Stabilito un tanto, entrambi i carri si girano e raggiungono i rispettivi eserciti.

- Un Duello di Eroi! – enfatizza il mio compare.

Non riesco a capire, eppure lo conosco da sempre, se la sua esclamazione celi il rammarico per la battaglia non combattuta, o piuttosto il compiacimento per questa scelta epica. La seconda, direi, nonostante la sua inconfessata predilezione per i carnai.

Personalmente, avrei motivo di lamentarmi: una messe così rigogliosa di vite arkee e mirinzie, sprecata a causa di una tradizione. Nobile quanto vuoi, ma a volte inopportuna.

In fondo, però, me ne importa poco.

Nel tratto da percorrere per raggiungere l'attendamento e i sacerdoti in attesa, Brasida, in groppa al suo cavallo, affianca la biga reale.

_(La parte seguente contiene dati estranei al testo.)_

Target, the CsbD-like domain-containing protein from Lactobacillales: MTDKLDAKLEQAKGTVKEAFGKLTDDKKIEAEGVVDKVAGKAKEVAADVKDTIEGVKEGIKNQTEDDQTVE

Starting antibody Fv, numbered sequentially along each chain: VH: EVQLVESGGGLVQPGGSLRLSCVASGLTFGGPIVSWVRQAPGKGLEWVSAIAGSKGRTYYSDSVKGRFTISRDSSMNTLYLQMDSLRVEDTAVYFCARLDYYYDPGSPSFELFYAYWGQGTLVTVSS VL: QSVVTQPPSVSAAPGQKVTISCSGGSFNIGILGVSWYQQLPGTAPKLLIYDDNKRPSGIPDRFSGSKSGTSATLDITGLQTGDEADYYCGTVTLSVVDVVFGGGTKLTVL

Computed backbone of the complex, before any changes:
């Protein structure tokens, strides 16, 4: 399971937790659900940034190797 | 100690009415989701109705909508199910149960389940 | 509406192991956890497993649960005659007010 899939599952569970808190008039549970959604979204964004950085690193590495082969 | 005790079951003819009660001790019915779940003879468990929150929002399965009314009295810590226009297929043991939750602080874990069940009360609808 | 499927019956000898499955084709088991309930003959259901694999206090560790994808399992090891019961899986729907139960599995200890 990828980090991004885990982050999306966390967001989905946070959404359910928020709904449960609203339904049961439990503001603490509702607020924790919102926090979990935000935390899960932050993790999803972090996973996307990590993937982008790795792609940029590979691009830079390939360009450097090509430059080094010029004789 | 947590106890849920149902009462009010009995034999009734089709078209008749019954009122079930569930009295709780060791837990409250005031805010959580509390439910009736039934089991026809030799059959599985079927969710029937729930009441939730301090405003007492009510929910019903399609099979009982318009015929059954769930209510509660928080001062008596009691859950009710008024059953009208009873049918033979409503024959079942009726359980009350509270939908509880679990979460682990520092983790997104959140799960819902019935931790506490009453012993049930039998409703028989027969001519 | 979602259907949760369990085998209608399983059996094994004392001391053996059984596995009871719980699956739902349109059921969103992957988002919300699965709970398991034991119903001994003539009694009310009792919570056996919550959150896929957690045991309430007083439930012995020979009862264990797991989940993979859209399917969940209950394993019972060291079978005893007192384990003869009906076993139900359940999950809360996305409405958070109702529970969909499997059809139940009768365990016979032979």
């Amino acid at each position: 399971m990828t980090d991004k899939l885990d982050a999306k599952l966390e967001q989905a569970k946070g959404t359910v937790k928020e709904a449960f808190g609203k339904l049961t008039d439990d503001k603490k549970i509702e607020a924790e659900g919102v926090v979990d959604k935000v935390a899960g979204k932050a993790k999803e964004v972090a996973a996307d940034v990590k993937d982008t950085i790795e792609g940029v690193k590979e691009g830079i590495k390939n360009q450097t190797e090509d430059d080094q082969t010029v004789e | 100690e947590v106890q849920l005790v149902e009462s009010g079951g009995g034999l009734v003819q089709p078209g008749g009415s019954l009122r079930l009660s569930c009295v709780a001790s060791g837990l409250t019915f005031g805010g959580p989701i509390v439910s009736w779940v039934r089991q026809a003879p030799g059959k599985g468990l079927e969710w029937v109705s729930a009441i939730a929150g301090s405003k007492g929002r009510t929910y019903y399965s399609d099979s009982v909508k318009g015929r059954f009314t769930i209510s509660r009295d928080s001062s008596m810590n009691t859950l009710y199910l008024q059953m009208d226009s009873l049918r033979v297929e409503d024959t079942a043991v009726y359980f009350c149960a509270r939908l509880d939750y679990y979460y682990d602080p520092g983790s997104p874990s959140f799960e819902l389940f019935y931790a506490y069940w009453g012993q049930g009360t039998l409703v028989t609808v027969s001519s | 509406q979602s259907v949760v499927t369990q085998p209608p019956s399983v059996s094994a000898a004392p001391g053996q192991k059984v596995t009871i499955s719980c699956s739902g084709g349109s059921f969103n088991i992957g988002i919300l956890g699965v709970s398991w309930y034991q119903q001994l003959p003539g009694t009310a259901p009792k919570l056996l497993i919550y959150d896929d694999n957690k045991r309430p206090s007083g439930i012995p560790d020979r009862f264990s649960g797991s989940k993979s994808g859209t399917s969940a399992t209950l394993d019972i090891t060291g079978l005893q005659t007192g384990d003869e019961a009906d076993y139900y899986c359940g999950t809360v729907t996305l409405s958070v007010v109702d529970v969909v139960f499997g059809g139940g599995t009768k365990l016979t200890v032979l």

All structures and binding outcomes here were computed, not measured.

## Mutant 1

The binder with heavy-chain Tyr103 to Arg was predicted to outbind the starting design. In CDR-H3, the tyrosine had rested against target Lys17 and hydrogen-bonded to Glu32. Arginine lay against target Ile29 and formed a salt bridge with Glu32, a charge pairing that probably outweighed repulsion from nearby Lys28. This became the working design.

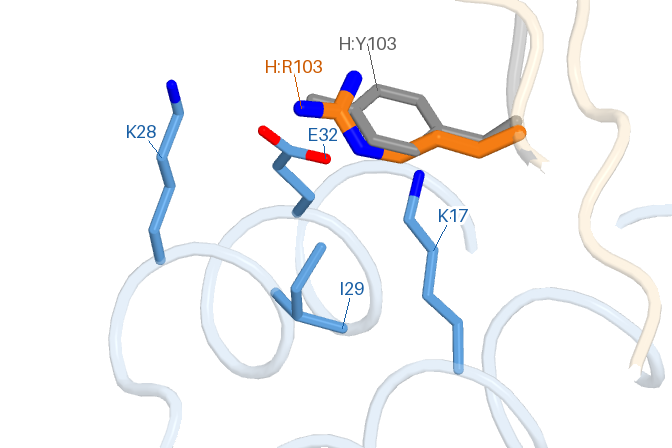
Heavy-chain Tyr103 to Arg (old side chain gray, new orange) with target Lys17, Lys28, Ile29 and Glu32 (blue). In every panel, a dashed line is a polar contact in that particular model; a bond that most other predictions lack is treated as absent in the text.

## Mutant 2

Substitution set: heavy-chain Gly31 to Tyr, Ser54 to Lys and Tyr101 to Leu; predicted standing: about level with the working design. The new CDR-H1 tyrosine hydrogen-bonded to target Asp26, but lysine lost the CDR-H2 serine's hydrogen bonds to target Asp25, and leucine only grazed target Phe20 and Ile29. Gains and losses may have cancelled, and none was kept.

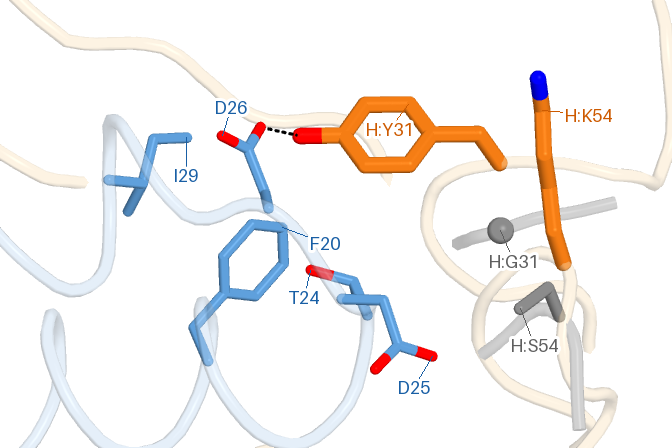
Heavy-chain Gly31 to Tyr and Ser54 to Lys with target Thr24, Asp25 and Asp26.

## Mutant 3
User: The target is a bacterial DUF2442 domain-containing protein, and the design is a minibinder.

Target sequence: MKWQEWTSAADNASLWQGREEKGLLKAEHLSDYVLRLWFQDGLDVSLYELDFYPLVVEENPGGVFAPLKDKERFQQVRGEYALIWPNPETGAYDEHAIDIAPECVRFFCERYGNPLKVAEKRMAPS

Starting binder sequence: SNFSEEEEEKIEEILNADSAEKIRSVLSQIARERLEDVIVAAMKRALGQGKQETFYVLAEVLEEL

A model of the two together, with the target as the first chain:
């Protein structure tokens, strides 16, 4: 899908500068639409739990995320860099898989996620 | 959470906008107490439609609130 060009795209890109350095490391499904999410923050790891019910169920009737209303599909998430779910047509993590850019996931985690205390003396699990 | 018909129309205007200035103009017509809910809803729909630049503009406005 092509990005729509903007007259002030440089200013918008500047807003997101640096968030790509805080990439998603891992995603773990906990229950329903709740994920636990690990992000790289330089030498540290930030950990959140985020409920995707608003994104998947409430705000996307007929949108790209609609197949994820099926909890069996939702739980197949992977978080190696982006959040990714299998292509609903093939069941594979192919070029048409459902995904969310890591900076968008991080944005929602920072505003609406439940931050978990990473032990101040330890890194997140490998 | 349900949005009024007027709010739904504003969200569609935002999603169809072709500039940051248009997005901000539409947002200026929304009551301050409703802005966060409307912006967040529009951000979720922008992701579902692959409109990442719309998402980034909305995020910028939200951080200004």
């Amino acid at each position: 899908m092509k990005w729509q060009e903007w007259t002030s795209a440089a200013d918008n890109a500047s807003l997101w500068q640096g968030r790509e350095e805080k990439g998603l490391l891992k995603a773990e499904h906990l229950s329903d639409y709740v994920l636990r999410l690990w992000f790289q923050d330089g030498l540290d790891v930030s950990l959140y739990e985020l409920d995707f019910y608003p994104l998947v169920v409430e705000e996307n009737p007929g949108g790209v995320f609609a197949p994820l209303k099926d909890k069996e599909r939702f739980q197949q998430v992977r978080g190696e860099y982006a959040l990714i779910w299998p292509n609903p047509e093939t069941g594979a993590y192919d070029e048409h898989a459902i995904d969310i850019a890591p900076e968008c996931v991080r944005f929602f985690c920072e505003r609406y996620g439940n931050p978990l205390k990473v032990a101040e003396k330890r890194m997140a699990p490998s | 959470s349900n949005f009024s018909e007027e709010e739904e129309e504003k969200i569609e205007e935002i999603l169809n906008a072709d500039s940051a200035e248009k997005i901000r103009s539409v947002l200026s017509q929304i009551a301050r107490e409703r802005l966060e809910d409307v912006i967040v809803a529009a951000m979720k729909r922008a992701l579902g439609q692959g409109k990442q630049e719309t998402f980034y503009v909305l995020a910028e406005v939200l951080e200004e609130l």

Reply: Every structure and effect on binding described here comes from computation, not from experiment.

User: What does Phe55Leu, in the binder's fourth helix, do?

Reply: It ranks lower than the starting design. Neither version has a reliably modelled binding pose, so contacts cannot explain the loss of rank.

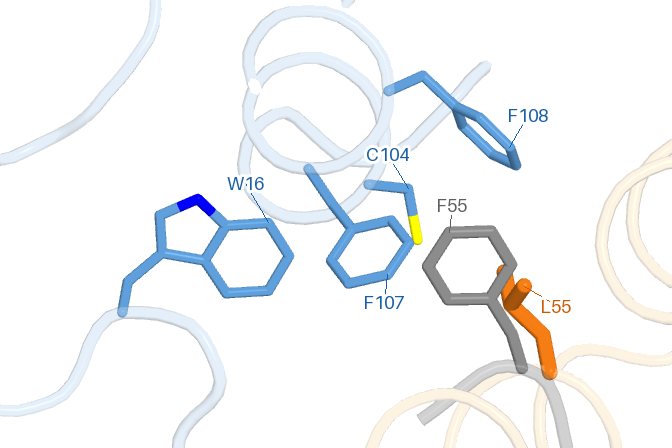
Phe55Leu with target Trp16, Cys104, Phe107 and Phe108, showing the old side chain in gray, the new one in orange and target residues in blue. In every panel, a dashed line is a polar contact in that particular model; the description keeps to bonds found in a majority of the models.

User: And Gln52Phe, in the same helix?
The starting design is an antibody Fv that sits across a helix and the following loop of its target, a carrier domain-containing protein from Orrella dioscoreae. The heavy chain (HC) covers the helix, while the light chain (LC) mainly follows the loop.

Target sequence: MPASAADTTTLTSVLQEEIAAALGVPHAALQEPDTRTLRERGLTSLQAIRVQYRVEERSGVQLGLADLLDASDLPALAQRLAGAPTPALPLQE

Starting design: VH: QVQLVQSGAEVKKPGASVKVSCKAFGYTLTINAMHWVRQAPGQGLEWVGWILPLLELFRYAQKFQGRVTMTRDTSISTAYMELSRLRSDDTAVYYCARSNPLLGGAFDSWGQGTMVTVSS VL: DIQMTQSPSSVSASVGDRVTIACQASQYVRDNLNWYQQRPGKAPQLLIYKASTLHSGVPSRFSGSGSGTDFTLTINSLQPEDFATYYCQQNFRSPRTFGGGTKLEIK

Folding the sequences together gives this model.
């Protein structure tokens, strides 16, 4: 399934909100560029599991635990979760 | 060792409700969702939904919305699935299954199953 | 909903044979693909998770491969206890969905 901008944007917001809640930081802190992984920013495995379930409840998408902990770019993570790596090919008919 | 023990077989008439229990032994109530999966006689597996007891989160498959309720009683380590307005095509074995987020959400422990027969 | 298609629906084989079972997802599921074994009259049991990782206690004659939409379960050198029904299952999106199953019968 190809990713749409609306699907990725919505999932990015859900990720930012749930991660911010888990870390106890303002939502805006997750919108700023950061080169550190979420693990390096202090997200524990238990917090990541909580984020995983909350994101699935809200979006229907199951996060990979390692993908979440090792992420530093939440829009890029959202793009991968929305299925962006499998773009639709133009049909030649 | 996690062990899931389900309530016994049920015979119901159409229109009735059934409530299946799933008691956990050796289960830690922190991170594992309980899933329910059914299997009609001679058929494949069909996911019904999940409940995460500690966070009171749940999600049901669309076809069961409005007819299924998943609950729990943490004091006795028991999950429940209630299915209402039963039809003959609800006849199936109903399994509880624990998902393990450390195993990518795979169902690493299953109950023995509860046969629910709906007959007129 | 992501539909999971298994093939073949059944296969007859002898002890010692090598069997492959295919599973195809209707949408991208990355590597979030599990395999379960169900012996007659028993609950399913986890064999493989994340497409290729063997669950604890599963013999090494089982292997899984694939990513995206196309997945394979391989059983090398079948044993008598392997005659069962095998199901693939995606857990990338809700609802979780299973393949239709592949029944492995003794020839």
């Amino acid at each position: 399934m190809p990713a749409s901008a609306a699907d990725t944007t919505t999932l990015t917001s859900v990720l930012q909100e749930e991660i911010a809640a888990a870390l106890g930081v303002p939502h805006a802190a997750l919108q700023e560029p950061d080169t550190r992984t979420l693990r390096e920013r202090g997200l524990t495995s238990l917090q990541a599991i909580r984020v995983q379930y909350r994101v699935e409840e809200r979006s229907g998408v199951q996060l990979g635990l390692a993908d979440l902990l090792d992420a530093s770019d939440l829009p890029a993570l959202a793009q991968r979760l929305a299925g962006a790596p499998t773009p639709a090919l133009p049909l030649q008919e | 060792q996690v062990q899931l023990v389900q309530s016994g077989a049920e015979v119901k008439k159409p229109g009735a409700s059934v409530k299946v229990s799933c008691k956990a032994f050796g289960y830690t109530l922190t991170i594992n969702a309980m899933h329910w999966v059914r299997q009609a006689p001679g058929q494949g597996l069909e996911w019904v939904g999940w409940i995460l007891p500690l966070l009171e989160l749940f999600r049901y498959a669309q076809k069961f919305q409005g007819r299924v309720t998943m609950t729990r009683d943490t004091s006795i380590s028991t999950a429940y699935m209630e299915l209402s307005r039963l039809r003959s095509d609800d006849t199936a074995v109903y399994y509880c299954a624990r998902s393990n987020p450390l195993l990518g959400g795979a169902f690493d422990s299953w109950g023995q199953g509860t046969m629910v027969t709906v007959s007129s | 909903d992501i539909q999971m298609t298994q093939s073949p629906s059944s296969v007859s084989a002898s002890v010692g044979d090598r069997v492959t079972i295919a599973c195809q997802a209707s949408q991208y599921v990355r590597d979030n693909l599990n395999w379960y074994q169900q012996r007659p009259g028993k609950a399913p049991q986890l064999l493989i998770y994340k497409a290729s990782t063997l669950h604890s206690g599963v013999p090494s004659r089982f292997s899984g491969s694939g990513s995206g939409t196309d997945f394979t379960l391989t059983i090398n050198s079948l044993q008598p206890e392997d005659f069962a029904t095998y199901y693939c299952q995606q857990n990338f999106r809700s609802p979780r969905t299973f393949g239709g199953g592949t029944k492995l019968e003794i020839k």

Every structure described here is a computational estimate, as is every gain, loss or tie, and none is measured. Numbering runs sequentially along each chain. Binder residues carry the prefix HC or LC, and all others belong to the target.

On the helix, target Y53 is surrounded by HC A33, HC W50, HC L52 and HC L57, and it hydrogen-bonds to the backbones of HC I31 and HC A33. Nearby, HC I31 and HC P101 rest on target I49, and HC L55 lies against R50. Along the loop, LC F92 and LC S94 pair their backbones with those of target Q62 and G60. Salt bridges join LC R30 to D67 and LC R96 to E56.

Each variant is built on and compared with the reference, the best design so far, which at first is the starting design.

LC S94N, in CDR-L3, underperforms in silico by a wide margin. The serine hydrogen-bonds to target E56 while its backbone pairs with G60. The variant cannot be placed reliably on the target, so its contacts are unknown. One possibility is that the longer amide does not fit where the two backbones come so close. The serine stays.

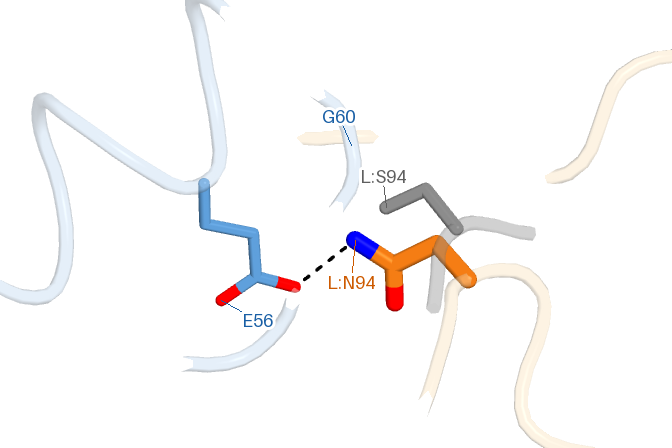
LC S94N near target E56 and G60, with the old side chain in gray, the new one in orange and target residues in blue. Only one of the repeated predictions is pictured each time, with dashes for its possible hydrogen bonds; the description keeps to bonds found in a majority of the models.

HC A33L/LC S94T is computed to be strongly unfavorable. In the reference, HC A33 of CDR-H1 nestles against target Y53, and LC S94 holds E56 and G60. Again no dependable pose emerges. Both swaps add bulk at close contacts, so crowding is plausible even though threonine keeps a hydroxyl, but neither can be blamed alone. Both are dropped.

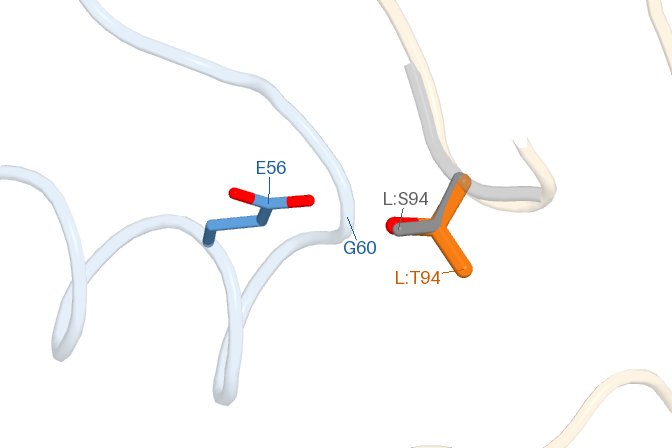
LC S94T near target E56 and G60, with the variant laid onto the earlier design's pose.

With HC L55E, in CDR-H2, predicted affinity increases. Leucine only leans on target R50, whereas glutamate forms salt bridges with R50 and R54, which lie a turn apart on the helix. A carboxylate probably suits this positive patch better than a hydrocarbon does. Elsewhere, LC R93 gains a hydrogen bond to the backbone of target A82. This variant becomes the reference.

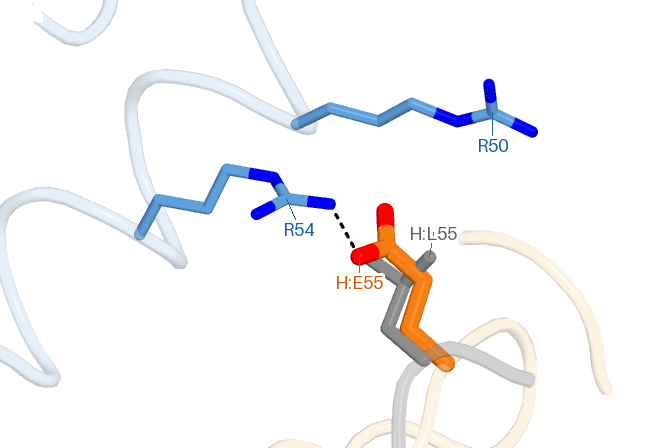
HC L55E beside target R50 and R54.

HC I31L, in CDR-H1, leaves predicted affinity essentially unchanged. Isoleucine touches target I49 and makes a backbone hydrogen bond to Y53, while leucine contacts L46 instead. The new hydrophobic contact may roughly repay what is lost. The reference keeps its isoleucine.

- Mio signore, tu riponi troppa fiducia in questo soldato la cui forza è sempre stata la fedeltà e il valore dei suoi uomini. Sei ancora in tempo a tornare indietro nella tua richiesta. Blocca i riti di investitura. Io non posso battere Lysander. Non in un duello. E' un combattente senza eguali. Si parla di lui come il figlio di Res.

- Brasida, amico mio, da quando tu ti sei messo a credere agli dei?

Il condottiero sorride, nonostante la preoccupazione. Per anni ha insegnato a Niso l'arte della guerra, il re lo conosce fin troppo bene. - Era un modo di dire.